The resulting bone flap is centered over the depression of the sphenoid ridge. Approximately 33% of the craniotomy is anterior to the anterior margin of temporalis muscle insertion, ≈ 66% is posterior.
With the craniotome, starting at the frontal burr hole the craniotomy is taken anteriorly across the anterior margin of the superior temporal line, staying as low as possible on the orbit (to obviate having to rongeur bone, which is unsightly on the forehead). The distance “B” from the medial extent of the craniotomy to the frontal burr hole is 3 cm for anterior circulation aneurysms. For the approaches to skull base (e.g. Dolenc approach), distance “B” is larger and takes the opening to ≈ the mid orbit.
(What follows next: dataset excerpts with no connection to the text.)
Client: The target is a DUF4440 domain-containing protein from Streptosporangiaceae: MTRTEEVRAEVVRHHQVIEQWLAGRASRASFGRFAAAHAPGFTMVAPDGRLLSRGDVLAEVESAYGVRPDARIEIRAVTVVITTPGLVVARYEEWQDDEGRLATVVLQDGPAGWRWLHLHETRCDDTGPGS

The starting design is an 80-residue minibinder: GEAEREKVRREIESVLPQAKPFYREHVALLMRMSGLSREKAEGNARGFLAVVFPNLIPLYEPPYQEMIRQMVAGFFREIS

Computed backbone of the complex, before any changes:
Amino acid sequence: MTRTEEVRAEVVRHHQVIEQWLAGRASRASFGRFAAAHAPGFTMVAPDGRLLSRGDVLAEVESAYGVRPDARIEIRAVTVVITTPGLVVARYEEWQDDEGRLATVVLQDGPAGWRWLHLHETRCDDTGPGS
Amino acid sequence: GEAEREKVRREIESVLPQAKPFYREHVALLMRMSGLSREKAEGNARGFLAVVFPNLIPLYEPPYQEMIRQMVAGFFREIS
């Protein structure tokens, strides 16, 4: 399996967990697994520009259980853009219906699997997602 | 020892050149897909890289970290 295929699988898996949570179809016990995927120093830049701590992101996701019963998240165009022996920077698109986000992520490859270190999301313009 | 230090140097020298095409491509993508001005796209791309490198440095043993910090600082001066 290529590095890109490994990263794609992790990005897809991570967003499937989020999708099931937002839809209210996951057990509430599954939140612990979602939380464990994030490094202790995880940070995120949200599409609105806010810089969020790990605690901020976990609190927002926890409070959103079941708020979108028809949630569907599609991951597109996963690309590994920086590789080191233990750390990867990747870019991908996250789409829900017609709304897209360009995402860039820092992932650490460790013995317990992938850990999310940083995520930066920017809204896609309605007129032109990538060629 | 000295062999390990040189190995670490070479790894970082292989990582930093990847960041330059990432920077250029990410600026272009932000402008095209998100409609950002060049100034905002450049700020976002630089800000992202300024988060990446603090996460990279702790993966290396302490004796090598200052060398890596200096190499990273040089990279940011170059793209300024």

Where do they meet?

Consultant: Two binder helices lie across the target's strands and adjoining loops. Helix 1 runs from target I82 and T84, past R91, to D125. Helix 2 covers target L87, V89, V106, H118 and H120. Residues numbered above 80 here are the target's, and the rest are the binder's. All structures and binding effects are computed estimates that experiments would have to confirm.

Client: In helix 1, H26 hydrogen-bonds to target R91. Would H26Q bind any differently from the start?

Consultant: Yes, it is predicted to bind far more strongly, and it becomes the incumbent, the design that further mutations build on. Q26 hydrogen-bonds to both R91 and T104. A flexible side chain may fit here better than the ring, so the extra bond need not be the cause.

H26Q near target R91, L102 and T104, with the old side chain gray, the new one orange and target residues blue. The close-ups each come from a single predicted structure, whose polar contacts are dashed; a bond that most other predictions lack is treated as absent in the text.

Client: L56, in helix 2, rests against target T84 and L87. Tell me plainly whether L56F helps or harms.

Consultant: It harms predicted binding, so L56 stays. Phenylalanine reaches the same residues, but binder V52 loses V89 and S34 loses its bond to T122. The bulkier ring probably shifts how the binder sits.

Then from point “B,” a sharp superior turn is made and the opening is taken back to point “A.” The height (“H”) of the craniotomy needs to be only ≈ 3 cm for aneurysms of the Circle of Willis, and slightly larger (≈ 5 cm) for the middle cerebral artery aneurysms. Minimal exposure of the temporal cortex is necessary for aneurysms of the skull base region. For large flaps (e.g. for tumors), “H” is made larger to expose more temporal lobe.
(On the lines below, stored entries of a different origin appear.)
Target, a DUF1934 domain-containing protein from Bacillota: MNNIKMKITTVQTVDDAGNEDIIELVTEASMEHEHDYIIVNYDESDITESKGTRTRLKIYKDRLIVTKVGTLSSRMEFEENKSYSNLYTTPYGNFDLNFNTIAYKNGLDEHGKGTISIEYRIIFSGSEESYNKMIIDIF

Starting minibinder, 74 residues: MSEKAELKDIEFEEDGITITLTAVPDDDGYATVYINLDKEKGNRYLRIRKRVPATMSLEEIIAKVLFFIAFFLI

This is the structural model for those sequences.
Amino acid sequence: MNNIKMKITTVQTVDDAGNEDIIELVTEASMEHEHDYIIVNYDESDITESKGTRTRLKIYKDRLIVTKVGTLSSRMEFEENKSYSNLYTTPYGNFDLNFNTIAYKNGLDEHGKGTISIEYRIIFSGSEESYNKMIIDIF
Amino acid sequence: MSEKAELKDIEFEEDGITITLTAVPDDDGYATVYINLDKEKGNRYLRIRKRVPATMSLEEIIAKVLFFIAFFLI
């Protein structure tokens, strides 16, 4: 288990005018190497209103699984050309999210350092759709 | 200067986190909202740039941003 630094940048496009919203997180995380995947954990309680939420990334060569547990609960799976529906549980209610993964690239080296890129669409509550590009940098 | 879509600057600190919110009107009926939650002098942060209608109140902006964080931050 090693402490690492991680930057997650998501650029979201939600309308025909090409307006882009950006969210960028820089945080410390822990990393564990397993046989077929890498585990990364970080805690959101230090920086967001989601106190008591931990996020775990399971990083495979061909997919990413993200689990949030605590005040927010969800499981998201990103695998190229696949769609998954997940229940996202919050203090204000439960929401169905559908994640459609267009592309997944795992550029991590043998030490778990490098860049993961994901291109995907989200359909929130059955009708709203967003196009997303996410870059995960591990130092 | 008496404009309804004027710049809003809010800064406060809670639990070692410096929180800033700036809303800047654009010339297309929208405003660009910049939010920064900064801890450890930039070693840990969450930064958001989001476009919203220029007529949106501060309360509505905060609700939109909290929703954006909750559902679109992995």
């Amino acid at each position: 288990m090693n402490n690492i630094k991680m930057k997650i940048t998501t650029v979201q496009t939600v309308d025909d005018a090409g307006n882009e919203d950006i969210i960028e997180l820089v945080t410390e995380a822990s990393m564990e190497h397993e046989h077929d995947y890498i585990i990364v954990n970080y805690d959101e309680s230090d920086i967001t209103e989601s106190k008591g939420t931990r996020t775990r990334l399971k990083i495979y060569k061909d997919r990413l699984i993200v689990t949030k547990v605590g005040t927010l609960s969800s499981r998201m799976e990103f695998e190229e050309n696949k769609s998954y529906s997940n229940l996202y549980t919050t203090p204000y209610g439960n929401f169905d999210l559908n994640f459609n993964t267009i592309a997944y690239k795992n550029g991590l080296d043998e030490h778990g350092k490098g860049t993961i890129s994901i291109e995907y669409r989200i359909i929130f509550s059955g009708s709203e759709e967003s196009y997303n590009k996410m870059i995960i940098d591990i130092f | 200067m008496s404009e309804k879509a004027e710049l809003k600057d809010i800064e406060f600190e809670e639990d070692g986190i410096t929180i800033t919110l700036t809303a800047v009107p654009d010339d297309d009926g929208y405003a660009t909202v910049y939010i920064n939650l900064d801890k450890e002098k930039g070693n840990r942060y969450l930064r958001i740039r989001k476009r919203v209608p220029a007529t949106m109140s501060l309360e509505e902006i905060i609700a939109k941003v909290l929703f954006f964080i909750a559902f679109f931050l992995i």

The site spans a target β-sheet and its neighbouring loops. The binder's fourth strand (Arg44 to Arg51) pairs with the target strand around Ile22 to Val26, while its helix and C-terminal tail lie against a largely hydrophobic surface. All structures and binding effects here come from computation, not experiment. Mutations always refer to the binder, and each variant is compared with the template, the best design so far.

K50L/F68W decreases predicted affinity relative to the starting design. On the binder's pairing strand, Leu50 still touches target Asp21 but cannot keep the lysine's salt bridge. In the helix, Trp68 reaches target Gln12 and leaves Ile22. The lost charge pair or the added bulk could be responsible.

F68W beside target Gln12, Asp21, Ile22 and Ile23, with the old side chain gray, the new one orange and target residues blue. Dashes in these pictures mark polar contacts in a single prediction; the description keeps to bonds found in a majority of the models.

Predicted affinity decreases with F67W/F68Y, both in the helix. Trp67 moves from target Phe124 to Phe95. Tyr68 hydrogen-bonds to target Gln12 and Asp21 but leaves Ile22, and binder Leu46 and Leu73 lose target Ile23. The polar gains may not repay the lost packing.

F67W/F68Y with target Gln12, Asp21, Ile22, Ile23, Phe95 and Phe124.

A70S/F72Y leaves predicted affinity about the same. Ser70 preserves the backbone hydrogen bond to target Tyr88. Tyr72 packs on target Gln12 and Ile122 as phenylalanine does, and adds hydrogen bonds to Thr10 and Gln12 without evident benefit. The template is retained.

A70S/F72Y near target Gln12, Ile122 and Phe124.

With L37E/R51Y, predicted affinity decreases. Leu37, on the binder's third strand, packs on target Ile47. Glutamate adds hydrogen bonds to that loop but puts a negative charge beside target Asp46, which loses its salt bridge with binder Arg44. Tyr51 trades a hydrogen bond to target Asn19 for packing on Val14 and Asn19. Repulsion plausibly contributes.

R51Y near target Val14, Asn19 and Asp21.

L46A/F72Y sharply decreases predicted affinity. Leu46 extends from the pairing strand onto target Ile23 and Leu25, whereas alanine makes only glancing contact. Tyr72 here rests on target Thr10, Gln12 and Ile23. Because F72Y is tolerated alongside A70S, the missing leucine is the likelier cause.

see also pterional approach.
Frontotemporal craniotomy, also known as “pterional craniotomy” (PC), provides an optimal microscopic exposure and a wide open working space for manipulation of intracranial structures, and it has been widely used in the field of neurosurgery for treatment of lesions in the anterior and posterior circulations 1).
The pterional craniotomy provides wide, multidirectional access to the anterior and middle cranial fossae as well as many structures of the interpeduncular fossae.
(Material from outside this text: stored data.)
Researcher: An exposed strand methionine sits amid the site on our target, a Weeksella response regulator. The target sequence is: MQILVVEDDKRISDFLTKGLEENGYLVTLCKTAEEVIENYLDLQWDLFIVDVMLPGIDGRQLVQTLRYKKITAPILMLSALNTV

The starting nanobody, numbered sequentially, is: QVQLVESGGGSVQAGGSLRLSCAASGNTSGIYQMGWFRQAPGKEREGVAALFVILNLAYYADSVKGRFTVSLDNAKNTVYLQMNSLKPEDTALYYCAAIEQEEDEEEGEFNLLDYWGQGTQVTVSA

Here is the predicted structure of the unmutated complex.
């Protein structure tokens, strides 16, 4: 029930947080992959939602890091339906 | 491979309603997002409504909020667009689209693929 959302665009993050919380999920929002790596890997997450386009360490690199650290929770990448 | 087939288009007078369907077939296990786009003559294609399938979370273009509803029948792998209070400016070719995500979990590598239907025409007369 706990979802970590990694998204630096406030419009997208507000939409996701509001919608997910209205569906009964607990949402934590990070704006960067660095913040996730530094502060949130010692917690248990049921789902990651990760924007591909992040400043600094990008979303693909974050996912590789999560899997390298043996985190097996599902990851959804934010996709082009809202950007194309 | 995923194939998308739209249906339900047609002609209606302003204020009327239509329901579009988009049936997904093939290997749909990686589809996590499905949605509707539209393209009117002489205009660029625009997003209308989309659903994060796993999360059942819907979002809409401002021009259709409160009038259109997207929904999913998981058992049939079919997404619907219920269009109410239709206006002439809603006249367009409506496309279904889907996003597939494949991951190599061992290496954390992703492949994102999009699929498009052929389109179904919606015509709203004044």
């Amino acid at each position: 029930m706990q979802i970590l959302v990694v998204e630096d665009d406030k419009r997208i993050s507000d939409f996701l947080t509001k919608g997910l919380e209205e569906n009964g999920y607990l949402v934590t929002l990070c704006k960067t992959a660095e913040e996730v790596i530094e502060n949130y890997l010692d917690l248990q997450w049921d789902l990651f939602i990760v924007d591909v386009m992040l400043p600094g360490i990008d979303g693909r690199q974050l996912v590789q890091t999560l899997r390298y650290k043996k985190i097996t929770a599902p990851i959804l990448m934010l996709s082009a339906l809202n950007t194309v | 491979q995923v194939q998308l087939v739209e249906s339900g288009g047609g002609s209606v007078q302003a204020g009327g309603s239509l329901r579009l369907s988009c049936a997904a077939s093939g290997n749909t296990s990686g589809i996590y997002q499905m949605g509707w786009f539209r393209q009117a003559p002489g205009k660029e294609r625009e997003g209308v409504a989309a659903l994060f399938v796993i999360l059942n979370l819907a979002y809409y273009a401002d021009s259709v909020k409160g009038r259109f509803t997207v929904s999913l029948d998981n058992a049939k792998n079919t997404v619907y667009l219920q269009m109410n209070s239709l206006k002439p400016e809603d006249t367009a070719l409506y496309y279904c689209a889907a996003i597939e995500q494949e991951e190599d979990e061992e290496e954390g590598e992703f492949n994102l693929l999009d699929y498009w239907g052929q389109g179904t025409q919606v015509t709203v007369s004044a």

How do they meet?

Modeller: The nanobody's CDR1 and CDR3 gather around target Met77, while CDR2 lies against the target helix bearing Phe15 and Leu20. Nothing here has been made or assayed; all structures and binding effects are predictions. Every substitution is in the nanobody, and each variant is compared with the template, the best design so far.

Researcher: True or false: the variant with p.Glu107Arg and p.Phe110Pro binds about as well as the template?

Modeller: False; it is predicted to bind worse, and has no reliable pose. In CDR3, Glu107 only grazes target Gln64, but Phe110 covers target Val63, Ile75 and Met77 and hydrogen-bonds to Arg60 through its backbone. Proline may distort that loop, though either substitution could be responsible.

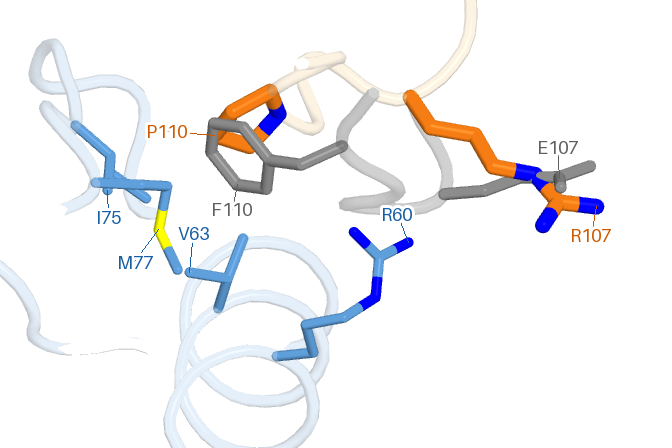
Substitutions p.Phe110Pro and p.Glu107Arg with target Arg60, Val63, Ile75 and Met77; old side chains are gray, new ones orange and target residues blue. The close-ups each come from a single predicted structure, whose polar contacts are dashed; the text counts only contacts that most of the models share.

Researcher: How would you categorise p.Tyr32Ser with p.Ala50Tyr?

Other frontotemporal craniotomies derived from the pterional 2) 3) and supraorbital 4) craniotomies, as are the combined epi- and subdural approach with anterior clinoid removal 5) 6) and the orbitozygomatic extension of the pterional craniotomy 7) 8).
The pterional craniotomy is well established for microsurgical clipping of most anterior circulation aneurysms. The incision and temporalis muscle dissection impacts postoperative recovery and cosmetic outcomes.
The minipterional (MPT) craniotomy offers similar microsurgical corridors, with a substantially shorter incision, less muscle dissection, and a smaller craniotomy flap.
Although pterional craniotomy and its variants are the most used approaches in neurosurgery, few studies have evaluated their precise indications.
da Silva et al., evaluated the pterional (PT), pretemporal (PreT), and orbitozygomatic (OZ) approaches through quantitative measurements of area, linear, and angular exposures of the major intracranial vascular structures.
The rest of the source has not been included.